I admit I am an intensely practical person, so when someone asks, “How do we know we are really here?” I am liable to think, “Maybe look in the mirror? Or pinch yourself. Hard.” This was written in 1972, well before The Matrix, but I guess some people really do wonder if reality is close to that kind of scenario.

It wasn’t until the fourth chapter, “The Epistemological Necessity: The Answer,” that the clouds began to clear. It’s the only chapter where I marked any quotes. Here are a couple:

The Bible teaches in two different ways: first, it teaches things in didactic statements, in verbalizations, in propositions…Second, the Bible teaches by showing how God works in the world that He Himself made. We should read the Bible for various reasons. It should be read for facts, and it should also be read devotionally. But reading the Bible every day of one’s life does something else — it gives one a different mentality…Do not minimize the fact that in reading the Bible we are living in a mentality which is the right one, opposed to the great wall of this other mentality which is forced upon us on every side — in education, in literature, in the arts, and in the mass media.

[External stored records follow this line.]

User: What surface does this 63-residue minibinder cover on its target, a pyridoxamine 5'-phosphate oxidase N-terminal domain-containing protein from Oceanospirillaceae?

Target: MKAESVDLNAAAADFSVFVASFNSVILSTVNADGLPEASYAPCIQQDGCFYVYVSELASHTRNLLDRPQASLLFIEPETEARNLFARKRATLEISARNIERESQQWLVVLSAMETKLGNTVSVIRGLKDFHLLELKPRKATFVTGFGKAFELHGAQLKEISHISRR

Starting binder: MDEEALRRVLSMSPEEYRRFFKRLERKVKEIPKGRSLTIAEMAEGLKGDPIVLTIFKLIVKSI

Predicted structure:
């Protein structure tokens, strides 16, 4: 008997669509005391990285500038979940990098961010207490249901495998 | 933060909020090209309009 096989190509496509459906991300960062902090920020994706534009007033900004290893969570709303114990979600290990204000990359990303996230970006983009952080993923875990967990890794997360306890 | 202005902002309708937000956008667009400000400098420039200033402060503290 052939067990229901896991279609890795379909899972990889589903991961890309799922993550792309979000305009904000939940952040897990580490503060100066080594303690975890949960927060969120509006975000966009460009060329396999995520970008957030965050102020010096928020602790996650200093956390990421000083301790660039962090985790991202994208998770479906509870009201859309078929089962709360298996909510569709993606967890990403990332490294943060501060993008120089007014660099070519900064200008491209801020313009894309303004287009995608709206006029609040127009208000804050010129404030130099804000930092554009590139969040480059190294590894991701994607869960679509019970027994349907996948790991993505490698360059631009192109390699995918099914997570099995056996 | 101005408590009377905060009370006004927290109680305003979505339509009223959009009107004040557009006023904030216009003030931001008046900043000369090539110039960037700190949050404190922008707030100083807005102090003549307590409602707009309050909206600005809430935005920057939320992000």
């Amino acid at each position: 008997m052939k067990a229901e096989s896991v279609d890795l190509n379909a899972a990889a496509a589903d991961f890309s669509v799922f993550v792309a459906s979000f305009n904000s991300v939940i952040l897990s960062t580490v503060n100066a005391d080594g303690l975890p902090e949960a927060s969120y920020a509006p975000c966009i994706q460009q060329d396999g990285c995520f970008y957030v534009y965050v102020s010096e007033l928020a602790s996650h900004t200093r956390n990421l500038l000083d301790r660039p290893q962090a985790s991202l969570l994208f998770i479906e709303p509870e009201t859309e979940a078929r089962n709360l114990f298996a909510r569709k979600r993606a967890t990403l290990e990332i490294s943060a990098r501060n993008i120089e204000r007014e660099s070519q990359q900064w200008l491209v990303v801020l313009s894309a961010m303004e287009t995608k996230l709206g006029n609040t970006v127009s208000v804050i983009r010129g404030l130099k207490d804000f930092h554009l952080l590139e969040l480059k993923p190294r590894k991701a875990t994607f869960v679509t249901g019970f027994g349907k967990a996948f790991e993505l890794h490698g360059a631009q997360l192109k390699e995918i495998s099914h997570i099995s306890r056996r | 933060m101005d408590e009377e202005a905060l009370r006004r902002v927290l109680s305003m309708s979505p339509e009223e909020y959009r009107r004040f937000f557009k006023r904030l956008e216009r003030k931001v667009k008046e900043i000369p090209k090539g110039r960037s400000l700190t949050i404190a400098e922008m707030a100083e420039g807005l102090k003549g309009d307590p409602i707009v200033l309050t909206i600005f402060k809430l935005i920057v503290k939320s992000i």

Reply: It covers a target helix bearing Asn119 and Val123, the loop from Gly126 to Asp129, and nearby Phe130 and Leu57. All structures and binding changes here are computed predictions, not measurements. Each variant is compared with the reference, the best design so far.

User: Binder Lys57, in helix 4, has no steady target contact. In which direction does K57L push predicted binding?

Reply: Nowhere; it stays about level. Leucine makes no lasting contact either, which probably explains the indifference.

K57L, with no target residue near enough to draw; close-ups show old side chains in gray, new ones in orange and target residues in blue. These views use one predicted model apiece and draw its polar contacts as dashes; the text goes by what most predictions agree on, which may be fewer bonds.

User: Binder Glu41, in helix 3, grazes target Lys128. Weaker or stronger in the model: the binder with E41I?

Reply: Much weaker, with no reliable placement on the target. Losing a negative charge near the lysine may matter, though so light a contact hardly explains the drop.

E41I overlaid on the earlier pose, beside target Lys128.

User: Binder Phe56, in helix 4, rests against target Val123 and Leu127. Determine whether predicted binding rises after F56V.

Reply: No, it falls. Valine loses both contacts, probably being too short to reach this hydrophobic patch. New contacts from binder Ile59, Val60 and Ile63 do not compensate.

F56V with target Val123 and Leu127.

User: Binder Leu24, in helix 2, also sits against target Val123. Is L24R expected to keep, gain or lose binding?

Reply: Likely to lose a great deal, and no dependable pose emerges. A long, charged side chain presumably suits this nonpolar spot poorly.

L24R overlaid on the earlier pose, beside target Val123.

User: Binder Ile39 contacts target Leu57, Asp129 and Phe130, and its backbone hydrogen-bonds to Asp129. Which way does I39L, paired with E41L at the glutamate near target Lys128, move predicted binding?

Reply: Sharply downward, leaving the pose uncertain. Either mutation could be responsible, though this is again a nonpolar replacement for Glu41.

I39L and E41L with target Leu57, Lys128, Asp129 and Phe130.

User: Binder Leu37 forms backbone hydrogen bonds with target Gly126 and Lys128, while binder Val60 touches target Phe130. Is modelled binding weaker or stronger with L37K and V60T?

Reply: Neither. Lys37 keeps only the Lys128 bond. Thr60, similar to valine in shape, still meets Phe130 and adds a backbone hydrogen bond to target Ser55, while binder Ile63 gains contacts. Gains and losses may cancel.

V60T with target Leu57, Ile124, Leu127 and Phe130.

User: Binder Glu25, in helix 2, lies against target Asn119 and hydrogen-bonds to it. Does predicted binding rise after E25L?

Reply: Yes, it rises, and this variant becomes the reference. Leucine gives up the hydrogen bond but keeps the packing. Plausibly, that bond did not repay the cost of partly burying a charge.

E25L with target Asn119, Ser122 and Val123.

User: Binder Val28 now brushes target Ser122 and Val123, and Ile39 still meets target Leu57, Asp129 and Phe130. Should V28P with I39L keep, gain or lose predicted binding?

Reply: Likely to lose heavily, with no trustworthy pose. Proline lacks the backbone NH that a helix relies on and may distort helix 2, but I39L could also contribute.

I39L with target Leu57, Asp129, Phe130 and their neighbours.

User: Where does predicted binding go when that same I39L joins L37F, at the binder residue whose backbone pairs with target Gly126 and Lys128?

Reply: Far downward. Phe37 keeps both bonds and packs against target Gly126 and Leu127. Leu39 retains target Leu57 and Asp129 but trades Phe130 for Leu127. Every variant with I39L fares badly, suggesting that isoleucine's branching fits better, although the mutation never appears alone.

When I read the Bible, I find that when the infinite-personal God Himself works in history and in the cosmos, He works in a way which confirms what He has said about the external world (p. 78).

The strength of the Christian system — the acid test of it —  is that everything fits under the apex of the existent, infinite-personal God, and it is the only system in the world where this is true. No other system has an apex under which everything fits.That is why I am a Christian and no longer an agnostic. In all the other systems, something “sticks out,” something cannot be included; and it has to be mutilated or ignored. But without losing his own integrity, the Christian can see everything fitting into place beneath the Christian apex of the existence of the infinite-personal God who is there (p. 81).

The Christian should be the man with the flaming imagination and the beauty of creation (p. 87).

I’ve had this book on my shelf for something like 30 years. I am thankful for the TBR Challenge, which encouraged me to scour my shelves for unread books and finally get to them. If you like philosophizing, this book is for you.

(This review will also be linked to Semicolon‘s Saturday Review of Books.)